《看『潜伏』谈“军统”——顺便说说剧中的一些瑕疵》
第43节作者:
虽万千人俱往矣 日期:2009-08-27 10:45:15
闲话军统(66)
话一说开了就好办了。陈恭澍直奔主题,武老说,他这个人我还是了解的,即便帮不上忙也不至于把我给抖喽出去。这样,他每星期四回家,一周就这么一天,我去找他,探探口风。
陈恭澍表示同意,但提示了几个谈话要点,一是不要过于直截了当,免得吓着他,再往下就不好谈了;第二,如果有门儿,也不妨试探一下,看他有什么要求,让他尽管提。
彼此约定了周五再次见面,陈等告辞出来。陈恭澍拿了200块钱,让张交给武老,给卞队长的孩子买点吃的,别让武再往里搭钱。
好不容易等到周五,陈来到武家。消息不太好,卞队长见到武老,本已感到奇怪,看他还买了东西,以为是来托他找王克敏帮忙办事的,于是说,小小不言的事情,我还能说句话,但大事我可帮不上忙。
武老看他误会了,就说,我不是为私事来的,也不是为你我个人的事情来的。卞队长一听脸色就变了,好像连听下去的勇气都没有了。
武老看他这样,觉得不宜再往下谈了,于是只是说:希望你把国家和民族放在心里,不要害怕。并约定下周四再和他见面。
陈恭澍听了很失望,于是他又以请教的语气问武老,既然卞队长不肯直接动手,那么配合我们,来个里应外合怎么样?

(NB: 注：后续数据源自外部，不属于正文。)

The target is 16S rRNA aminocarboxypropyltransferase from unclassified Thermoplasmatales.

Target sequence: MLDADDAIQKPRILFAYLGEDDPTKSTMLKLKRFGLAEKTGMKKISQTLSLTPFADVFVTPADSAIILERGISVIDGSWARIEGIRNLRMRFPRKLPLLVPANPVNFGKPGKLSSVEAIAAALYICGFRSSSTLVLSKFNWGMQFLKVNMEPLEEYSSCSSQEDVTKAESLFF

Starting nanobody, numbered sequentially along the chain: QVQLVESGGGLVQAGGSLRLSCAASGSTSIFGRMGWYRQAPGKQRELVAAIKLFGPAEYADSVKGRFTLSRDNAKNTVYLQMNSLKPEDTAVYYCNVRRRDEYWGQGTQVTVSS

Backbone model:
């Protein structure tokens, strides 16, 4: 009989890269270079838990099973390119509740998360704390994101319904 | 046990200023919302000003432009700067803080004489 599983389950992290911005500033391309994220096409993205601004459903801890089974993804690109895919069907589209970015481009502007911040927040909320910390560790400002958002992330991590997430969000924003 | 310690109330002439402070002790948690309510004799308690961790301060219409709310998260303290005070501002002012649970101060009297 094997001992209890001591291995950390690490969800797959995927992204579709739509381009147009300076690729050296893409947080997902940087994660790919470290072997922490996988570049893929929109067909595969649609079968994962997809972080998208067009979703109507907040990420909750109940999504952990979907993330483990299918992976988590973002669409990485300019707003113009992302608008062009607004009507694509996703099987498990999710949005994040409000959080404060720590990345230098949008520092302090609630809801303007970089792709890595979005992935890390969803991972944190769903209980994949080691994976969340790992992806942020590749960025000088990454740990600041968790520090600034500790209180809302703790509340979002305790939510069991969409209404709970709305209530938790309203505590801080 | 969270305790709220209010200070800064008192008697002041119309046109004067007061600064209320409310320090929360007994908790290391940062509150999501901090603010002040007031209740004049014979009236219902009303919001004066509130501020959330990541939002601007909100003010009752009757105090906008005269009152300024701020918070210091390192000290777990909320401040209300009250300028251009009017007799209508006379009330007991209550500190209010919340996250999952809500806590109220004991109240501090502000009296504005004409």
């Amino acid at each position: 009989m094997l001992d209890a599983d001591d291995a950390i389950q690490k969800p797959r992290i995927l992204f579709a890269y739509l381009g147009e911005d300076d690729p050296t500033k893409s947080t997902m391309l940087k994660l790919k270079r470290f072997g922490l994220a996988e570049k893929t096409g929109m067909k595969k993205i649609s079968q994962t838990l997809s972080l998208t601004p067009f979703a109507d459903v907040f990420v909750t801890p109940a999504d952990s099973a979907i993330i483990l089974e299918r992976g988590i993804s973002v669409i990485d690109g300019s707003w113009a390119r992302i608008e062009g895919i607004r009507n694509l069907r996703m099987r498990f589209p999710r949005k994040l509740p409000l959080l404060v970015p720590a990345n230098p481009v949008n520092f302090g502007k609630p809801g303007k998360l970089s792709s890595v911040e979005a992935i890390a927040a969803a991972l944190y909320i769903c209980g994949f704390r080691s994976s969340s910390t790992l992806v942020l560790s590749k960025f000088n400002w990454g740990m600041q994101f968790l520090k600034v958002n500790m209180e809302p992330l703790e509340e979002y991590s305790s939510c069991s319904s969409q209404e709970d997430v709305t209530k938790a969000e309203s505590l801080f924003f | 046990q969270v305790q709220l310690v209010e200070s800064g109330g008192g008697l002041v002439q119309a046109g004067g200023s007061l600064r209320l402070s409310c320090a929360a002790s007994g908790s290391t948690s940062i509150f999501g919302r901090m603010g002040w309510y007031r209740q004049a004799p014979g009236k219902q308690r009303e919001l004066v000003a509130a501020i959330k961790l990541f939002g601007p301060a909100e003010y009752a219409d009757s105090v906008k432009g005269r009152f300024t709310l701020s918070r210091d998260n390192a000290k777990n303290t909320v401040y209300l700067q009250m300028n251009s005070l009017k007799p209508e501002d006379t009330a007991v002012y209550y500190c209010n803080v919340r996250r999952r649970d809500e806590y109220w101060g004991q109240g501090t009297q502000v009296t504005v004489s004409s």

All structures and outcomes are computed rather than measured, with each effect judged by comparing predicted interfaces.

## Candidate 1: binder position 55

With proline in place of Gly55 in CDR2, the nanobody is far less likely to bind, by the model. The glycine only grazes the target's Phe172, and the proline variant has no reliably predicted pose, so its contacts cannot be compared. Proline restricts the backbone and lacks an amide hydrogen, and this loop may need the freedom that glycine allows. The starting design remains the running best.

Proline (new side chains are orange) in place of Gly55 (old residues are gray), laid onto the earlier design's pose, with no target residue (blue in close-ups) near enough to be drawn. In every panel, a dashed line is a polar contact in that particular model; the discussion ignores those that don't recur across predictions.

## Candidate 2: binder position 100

武老是军人,对特务不在行,讲打仗、动武,那绝对够给陈恭澍当师傅的。直接告诉他没有这种可能,因为彼此谁都不认识谁,又没有方便快捷的联系方式,谈何“里应”?怎么“外合”?一旦出了差错,要捅大漏子的。
陈恭澍想想也对,武老劝他不要着急,说下礼拜四我还去,说什么也得让他想个办法。
北平这边一时摸不到头脑,南京那边,戴老板可等不及了,一通电报接着一通电报,当然语气上对陈恭澍还是很客气,左一个“恭澍兄”、右一个“恭澍兄”,但意思都是一个——这么长时间了,为什么“制裁”之事到现在还没有着落。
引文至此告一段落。